De tal manera, el servicio de acueducto y la conexión a las redes de alcantarillado han sido utilizados como un mecanismo particularmente efectivo para bloquear proyectos, sobre todo en el norte de la ciudad. Sin una garantía firme en ese sentido, no hay constructor serio que decida comenzar una obra, lo cual pone en entredicho una zona en la que se podrían hacer 71.000 viviendas en los próximos años.

Como si lo anterior fuera poco, un artículo del recién aprobado Plan de Desarrollo exige que un porcentaje de hasta el 30 por ciento de cualquier edificación nueva se destine a VIP.

Existe la opción de que el promotor de la misma pague una suma que iría a un fondo distrital, pero dicha exigencia incrementa sustancialmente el costo de cualquier emprendimiento.

Para completar el panorama, hay que mencionar el suministro de agua en bloque a los municipios de la Sabana, que tiene en entredicho unas 170.000 viviendas.
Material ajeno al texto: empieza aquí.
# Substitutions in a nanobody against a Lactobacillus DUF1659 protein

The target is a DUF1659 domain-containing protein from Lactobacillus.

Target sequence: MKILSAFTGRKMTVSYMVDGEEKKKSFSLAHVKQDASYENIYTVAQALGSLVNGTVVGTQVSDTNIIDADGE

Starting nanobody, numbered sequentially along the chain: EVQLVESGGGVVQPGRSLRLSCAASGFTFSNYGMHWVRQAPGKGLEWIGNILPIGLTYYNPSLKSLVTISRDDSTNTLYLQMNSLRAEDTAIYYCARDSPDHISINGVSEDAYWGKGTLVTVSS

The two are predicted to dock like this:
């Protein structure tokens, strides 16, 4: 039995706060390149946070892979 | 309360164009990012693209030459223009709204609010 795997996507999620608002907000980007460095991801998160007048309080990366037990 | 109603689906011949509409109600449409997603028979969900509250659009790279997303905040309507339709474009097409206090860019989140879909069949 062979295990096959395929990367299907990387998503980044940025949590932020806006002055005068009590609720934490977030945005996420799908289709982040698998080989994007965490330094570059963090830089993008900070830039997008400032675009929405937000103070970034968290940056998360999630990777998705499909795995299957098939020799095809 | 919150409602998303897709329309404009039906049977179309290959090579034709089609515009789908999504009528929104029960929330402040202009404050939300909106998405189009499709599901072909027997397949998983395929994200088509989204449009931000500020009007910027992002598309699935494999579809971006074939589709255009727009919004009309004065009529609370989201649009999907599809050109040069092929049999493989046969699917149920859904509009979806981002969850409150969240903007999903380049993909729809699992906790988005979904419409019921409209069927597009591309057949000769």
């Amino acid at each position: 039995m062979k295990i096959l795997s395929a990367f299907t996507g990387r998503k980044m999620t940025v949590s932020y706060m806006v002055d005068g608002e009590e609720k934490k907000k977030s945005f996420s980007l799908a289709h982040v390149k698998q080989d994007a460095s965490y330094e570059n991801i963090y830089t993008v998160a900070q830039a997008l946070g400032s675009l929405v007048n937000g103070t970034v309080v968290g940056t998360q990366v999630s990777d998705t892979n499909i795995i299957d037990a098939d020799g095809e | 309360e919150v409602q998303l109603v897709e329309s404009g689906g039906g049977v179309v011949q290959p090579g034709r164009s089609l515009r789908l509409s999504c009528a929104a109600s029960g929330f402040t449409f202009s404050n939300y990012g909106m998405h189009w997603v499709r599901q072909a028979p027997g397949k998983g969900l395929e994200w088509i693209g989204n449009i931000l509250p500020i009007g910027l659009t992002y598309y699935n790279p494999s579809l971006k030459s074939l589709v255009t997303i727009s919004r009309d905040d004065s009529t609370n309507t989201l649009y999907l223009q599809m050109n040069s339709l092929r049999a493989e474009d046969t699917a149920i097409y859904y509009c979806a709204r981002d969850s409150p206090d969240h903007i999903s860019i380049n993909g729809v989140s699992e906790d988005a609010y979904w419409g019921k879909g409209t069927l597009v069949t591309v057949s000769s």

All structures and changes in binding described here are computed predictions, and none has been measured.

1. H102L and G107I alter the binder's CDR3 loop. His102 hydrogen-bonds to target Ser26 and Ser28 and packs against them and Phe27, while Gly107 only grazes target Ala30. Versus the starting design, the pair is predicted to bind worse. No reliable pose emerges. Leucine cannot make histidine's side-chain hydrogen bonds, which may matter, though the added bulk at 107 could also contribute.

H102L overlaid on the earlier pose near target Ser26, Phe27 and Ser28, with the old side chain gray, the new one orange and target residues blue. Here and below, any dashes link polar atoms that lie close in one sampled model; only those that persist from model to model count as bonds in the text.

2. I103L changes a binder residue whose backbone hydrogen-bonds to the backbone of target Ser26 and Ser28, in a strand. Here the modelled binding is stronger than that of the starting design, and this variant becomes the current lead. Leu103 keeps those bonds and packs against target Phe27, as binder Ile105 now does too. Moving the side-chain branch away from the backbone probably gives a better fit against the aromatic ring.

A pesar de que en sus declaraciones más recientes Petro ha dicho que varios macroproyectos de vivienda popular no tienen nada que temer y que en otros casos la Empresa de Acueducto de Bogotá podría hacer directamente la labor de facturación, es indudable que las señales no son las más indicadas.

Debido a ello, se ha producido un enfriamiento notorio, en un motor clave para la actividad regional.

Pero sin duda lo más grave es que el Alcalde puede quedarse con el pecado y sin el género.

De tal manera, si los planes de revitalización del centro se demoran, lo que pasará es que el déficit de vivienda será mucho mayor que el actual, mientras los precios aumentan debido a la estrechez de la oferta, con lo cual quienes pagarán los platos rotos serán, tristemente, los más pobres.